Working with KPMG (for business change management) and an independent software development firm (for engineering of the new system), the Studio Verso product design team defined the design requirements and delivered a new user experience over the course of the multi-phase project.

Project Results

Before the redesign, Ingram Micro had 31,000 visitors a month on their e-commerce site, and only 2% of their total orders were from the web. Web revenue was less than 1% of total revenue. Phone orders were increasing.

Within a year of the redesign, Ingram Micro could declare a turnaround in their business.
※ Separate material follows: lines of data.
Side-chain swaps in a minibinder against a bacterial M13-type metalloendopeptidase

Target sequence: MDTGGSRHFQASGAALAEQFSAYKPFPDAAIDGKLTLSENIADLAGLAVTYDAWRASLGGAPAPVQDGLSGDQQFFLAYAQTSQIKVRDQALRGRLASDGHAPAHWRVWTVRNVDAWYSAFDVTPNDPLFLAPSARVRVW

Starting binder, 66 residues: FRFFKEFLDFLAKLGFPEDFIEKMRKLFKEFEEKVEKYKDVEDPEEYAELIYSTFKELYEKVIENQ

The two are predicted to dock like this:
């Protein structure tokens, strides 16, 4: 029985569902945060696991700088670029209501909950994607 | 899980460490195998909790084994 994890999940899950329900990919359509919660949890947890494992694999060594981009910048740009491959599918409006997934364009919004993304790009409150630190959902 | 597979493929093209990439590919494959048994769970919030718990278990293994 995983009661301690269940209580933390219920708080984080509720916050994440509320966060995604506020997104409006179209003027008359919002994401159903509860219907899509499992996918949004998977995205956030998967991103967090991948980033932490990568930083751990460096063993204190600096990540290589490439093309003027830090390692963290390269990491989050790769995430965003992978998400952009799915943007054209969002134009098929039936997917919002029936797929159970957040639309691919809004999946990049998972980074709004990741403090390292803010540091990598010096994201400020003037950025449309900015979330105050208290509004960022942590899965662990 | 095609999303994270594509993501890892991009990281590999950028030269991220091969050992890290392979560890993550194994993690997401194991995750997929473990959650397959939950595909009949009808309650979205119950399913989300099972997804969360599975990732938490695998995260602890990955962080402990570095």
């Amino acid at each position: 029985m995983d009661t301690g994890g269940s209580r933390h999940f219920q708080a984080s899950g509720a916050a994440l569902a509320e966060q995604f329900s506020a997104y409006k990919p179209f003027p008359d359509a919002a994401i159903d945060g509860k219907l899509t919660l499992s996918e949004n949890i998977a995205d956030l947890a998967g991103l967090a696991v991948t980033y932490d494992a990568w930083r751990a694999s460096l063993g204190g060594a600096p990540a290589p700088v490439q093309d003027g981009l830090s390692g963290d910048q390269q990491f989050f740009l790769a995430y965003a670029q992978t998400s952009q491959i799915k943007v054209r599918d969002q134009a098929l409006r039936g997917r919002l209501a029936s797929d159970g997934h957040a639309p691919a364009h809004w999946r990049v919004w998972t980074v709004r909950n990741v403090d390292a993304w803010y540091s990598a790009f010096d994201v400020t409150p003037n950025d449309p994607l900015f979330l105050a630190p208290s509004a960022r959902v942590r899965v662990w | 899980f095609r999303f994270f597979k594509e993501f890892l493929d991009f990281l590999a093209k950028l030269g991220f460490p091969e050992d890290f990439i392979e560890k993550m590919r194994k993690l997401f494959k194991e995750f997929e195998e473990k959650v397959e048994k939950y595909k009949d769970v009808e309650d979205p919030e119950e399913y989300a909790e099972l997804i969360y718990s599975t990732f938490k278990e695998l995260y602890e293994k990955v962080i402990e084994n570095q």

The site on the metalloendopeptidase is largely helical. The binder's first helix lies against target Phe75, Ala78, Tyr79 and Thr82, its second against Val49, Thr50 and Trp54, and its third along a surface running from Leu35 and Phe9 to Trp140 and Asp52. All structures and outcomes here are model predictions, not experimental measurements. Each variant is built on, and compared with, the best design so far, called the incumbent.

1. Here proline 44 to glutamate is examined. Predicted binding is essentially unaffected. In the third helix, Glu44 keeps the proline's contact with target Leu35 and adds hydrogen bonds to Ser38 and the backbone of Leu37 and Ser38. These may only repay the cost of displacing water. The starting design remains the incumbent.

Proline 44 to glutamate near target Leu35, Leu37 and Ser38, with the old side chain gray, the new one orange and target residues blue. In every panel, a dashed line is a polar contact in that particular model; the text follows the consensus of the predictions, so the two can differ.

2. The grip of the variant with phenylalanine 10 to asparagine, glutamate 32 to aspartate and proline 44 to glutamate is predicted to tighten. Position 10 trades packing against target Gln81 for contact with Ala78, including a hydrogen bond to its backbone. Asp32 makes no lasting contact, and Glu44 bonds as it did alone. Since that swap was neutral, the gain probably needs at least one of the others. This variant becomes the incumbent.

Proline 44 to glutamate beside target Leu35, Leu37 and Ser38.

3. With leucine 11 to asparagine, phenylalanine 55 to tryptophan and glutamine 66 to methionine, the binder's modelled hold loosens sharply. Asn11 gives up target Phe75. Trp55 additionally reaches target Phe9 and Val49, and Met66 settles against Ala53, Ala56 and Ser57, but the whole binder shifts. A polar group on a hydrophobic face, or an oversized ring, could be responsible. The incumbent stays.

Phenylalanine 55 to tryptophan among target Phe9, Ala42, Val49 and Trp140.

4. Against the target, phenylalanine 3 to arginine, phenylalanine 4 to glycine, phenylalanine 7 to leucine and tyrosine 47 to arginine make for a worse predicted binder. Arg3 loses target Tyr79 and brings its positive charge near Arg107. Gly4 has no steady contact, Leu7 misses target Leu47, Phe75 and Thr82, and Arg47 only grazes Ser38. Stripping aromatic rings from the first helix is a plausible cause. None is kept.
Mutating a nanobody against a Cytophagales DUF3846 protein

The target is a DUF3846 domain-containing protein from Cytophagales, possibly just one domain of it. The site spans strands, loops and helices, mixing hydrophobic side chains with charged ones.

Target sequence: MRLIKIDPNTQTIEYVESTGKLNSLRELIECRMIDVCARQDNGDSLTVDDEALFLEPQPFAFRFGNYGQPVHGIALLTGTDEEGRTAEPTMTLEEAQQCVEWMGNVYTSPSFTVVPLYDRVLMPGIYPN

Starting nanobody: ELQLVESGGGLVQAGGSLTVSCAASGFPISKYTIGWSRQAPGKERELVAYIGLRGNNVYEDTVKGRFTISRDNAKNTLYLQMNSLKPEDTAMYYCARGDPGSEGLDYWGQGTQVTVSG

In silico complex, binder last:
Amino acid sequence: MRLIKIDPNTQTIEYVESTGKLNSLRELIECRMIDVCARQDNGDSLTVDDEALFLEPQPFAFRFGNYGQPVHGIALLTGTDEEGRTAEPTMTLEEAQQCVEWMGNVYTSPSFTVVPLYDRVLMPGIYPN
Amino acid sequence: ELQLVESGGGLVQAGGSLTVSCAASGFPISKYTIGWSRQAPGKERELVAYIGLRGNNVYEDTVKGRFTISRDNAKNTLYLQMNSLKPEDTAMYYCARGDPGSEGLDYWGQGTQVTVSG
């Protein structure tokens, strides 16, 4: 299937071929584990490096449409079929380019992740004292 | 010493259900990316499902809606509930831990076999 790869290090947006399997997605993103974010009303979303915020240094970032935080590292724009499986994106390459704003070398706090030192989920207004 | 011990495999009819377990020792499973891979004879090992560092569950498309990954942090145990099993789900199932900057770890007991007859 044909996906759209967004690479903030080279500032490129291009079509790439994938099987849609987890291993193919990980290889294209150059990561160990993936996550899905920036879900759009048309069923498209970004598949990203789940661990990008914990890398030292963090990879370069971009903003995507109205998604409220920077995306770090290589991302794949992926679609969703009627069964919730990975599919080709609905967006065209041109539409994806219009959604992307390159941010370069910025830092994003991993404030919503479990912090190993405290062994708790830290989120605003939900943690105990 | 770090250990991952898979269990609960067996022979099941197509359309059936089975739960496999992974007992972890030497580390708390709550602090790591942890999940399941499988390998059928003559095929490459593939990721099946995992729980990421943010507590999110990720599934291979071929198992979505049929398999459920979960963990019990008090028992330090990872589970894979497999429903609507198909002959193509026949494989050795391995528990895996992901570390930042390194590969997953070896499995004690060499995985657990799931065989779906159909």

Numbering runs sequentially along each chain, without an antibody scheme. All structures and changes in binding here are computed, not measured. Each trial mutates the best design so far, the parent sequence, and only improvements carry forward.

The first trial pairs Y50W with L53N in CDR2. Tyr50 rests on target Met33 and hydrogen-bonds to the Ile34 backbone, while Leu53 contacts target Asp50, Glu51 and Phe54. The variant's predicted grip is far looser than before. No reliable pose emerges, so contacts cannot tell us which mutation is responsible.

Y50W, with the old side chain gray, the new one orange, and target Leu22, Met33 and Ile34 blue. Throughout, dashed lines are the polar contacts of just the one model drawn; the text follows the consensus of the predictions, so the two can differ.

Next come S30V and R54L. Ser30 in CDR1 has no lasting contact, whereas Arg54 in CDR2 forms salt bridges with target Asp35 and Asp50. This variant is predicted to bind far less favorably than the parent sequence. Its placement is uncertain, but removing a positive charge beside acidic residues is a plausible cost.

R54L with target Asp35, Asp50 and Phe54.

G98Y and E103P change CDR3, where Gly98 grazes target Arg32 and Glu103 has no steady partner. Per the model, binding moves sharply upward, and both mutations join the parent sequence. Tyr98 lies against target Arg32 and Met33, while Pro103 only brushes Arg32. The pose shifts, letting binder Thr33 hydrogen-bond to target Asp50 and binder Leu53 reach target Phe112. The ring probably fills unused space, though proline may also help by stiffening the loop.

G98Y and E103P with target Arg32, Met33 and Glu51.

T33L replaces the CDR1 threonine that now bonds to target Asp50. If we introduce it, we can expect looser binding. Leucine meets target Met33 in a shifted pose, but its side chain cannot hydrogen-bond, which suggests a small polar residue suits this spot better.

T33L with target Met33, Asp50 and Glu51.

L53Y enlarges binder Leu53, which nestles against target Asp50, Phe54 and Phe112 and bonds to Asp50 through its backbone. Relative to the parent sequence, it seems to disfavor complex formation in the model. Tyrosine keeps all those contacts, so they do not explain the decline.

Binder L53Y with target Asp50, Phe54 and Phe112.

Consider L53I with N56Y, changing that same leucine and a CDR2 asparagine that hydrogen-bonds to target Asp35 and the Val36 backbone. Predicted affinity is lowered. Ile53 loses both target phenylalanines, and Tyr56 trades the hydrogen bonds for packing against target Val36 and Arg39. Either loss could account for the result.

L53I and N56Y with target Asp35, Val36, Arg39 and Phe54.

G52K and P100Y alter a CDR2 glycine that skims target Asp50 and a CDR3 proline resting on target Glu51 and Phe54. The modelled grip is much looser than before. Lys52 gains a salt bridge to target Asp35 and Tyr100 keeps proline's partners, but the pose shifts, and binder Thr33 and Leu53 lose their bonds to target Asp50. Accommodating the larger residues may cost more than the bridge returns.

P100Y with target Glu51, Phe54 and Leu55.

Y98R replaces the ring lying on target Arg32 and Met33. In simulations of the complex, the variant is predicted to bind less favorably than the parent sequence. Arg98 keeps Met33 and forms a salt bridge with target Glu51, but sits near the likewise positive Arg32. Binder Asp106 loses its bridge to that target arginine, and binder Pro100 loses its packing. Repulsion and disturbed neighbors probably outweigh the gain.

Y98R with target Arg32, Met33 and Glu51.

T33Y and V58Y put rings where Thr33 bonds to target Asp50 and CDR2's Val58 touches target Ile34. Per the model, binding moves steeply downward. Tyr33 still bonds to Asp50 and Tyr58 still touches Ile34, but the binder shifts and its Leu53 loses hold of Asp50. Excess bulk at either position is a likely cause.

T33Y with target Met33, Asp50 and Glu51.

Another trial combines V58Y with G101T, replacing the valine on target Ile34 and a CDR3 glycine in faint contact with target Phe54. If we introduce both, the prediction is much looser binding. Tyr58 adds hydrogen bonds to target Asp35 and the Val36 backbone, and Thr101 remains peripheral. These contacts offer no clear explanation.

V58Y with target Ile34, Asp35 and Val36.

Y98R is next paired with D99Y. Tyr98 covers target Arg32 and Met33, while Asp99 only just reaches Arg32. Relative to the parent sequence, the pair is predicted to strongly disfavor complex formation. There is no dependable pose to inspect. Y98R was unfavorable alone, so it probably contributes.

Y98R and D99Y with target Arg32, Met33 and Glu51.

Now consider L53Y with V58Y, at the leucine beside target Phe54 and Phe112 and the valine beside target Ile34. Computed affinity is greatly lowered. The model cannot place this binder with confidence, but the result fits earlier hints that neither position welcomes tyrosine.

Site traffic increased 850%, phone orders decreased, and web revenue increased 46%, marking the start of a multi-year growth curve.

Project Roles

As Senior Interaction Designer at Verso and lead for the Ingram Micro project, I created the entire interaction and information architecture of the new commerce system, designed the pages themselves, and worked with our development team to deliver the production code for the new site.

A Shopping System for Business Needs

Unlike e-commerce for consumers, e-commerce for resellers, business-to-business companies, and government orders have complex business processes and procurement requirements that Ingram Micro had to satisfy in order to complete a sale. These included:

  • Queue orders 24x7
  • Create, save, and reuse an order
  • Create quote requests
  • Manipulate orders by line item
  • Hold orders for 48 hours
  • Tax handling for multiple states
  • Integrated freight carriers
  • RMA orders
  • Backorders
  • Mixed resale and auction orders
  • Custom component assembly (white boxing)

The Design Architecture

The first step to address these requirements was to design a new coarse-grained comprehensive site structure that scoped out locations for the most important user scenario pages and their relationships to all the known functional areas and site content. The essential pages were:

  1. Site home
  2. User home
  3. Catalog front page
  4. Product page
  5. Search results
  6. Build-to-order front page
  7. Your account
  8. Order

This mapped out the basic outline for the new site and established the architectural framework into which the details could be assembled.

Reseller Sitemap
Information Architecture: mapping out the basic site structure, centered on the Reseller home page.

The next iteration delved deeply into the crucial flows for product browsing, order reconciliation, and, arguably the most important experience, the order process.

Detail: the Cart

At the center of the e-commerce system is the shopping cart. Analyzing the functional requirements in context of user activity led to the recognition that the essence of the shopping cart was the list of products in the cart. User mental models separated “making my shopping cart” from “ordering,” which meant that people compartmentalized the activity of first selecting products and assembling their “shopping list” from the subsequent ordering process where purchasing could happen in a number of different ways.

A new shopping cart concept delivered a user-centric solution.

One Cart, Multiple Shapes

The differentiating innovation for the Ingram Micro design was a single shopping list that could be used for different actions by transitioning between multiple states:

  1. A saved cart (a list of items)
  2. A quote request
  3. An active order with checkout

In addition, the same list could be used post-order, such as when initiating an RMA process.

Once the cart was designed, the rest of the system fell into place.

Shopping Cart
Detail: interaction design of the shopping cart's three states: order, list, and quote.

Information Architecture

The project also included reorganizing and converting the site’s support and assistance content of over 970 static HTML files into templated pages maintained by a content management system.

The e-commerce side was designed to integrate with the support and help content so that a person could navigate seamlessly and fluidly between both systems, allowing them to move from managing an order, to checking an order policy, and then directly to the information needed to change their financing arrangements.